Assigned task = Which lines below include "nanobody"? Copy them all.

[[ Source information open ]]

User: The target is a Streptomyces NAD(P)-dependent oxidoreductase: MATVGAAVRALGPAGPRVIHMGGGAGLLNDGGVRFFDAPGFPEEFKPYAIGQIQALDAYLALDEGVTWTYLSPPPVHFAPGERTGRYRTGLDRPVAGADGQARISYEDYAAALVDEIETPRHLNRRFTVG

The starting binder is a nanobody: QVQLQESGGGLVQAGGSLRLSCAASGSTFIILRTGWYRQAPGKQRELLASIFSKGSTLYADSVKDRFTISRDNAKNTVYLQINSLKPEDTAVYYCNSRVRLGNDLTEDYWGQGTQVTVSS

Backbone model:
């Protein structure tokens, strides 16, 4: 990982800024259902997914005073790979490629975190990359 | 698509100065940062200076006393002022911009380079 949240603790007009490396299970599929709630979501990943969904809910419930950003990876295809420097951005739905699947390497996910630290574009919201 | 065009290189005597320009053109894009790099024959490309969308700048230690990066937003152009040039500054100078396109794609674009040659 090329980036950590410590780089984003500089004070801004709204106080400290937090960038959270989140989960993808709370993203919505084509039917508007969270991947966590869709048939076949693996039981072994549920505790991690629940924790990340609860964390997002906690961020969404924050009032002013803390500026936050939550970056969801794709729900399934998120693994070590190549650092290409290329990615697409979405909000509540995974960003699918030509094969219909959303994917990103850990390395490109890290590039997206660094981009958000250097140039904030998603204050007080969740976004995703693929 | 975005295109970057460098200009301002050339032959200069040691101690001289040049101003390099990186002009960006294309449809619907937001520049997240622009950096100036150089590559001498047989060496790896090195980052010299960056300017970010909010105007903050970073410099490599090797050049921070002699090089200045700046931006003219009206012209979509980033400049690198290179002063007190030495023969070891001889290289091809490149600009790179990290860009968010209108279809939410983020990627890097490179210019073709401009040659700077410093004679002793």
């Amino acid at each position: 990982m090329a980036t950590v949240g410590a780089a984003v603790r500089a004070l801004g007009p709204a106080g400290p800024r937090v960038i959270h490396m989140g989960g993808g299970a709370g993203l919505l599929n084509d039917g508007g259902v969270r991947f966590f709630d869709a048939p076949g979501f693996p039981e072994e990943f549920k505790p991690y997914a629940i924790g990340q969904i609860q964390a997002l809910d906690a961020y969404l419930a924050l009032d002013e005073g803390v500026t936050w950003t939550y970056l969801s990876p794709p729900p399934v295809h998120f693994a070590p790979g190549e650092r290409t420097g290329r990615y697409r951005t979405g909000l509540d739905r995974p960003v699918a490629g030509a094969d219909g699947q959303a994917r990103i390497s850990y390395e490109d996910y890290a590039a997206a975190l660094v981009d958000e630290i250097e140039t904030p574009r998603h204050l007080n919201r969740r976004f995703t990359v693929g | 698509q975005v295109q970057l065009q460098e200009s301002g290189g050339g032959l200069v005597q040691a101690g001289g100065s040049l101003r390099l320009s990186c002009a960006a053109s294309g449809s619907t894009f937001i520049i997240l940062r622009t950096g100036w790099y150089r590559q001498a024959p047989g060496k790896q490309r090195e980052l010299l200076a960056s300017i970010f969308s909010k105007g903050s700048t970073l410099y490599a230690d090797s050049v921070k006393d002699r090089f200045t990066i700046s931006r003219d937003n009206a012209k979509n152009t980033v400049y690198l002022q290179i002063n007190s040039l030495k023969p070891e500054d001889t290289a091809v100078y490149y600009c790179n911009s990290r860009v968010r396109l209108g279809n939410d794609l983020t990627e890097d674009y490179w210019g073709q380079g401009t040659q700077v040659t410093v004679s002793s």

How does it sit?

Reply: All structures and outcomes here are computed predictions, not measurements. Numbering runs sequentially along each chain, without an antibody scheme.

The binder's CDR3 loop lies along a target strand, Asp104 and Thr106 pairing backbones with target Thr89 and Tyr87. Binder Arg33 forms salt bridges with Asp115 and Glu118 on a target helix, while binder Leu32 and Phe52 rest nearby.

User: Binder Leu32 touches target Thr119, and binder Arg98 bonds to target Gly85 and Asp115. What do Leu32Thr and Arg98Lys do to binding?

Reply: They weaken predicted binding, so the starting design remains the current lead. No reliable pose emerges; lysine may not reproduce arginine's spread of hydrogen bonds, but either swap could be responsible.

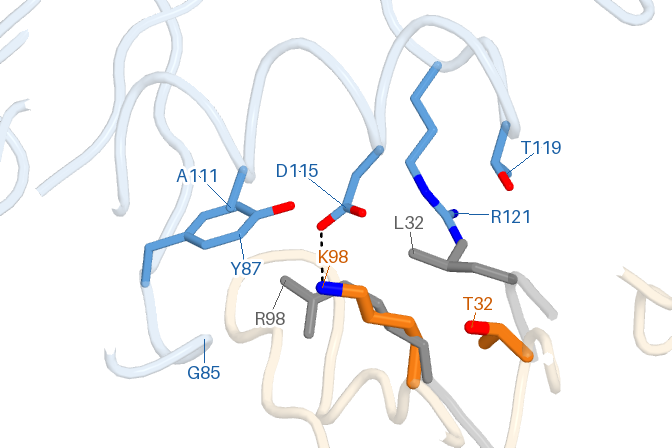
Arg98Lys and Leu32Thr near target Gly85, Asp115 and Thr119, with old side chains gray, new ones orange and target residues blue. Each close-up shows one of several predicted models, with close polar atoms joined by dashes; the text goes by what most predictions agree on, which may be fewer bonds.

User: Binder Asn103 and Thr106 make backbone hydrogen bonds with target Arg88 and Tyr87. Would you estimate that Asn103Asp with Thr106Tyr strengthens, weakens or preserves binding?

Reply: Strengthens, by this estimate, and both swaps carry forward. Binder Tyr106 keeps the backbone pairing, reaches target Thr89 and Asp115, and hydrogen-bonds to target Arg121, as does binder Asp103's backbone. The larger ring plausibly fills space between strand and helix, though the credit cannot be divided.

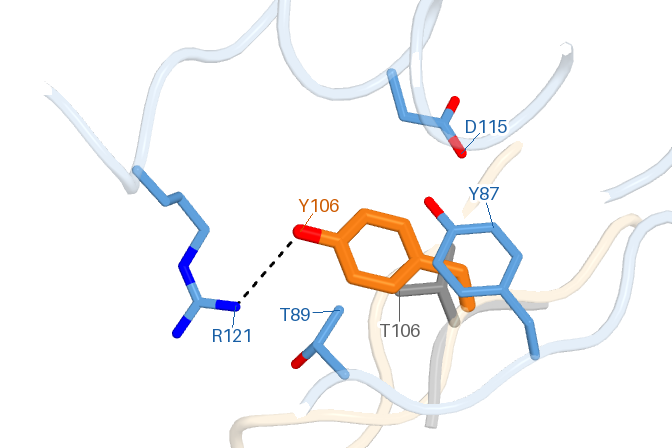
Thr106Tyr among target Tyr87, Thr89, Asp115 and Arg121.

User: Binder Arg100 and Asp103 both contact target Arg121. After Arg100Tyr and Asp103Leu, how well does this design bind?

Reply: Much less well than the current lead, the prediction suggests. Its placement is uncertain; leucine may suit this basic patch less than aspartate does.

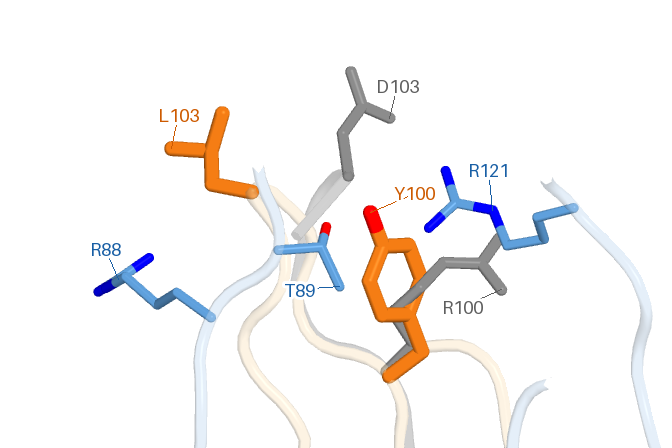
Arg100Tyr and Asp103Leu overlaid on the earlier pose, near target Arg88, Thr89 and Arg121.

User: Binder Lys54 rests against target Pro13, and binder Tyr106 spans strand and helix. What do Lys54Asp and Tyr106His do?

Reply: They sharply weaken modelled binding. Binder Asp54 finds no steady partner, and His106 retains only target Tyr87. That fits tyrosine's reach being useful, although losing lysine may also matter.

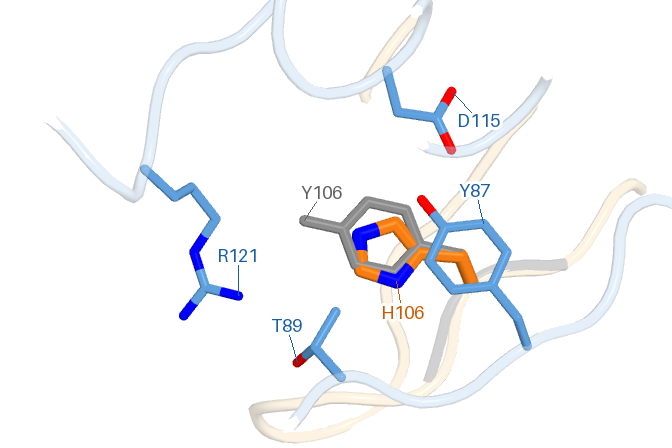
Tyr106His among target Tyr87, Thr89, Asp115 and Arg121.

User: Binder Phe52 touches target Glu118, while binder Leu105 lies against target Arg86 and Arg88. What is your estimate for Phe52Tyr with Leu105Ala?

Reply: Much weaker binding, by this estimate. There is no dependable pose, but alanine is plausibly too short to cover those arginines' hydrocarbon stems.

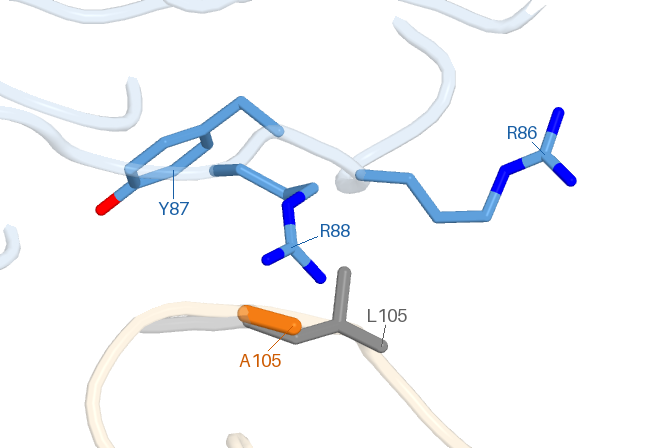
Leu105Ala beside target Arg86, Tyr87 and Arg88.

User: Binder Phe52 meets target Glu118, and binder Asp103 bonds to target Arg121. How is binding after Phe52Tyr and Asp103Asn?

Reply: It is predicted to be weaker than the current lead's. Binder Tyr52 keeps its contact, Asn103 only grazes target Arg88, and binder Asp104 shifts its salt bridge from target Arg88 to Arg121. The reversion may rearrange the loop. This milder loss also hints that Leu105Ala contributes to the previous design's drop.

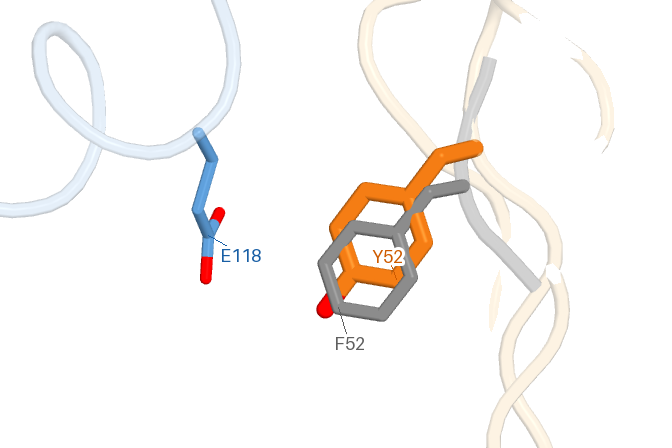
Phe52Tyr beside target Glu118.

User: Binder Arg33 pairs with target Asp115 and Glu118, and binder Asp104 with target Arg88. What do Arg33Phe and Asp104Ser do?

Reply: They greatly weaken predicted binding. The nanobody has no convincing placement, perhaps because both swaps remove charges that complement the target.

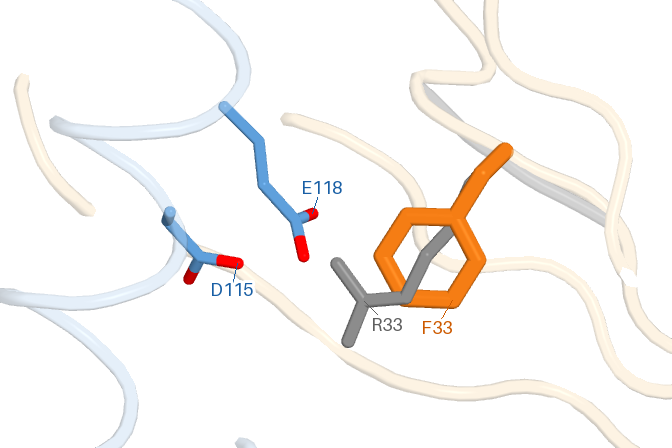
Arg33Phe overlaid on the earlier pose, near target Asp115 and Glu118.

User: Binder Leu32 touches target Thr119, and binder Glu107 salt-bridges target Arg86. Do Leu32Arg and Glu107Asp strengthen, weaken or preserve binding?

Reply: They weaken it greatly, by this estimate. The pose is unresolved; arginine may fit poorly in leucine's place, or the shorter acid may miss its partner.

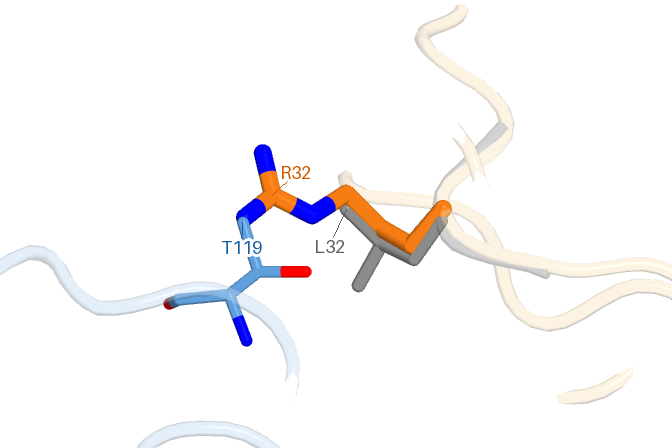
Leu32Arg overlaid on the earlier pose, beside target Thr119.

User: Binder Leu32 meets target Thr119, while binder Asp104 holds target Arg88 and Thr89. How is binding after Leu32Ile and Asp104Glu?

[[ Source information closed ]]

Task response =
The starting binder is a nanobody: QVQLQESGGGLVQAGGSLRLSCAASGSTFIILRTGWYRQAPGKQRELLASIFSKGSTLYADSVKDRFTISRDNAKNTVYLQINSLKPEDTAVYYCNSRVRLGNDLTEDYWGQGTQVTVSS
Reply: They greatly weaken predicted binding. The nanobody has no convincing placement, perhaps because both swaps remove charges that complement the target.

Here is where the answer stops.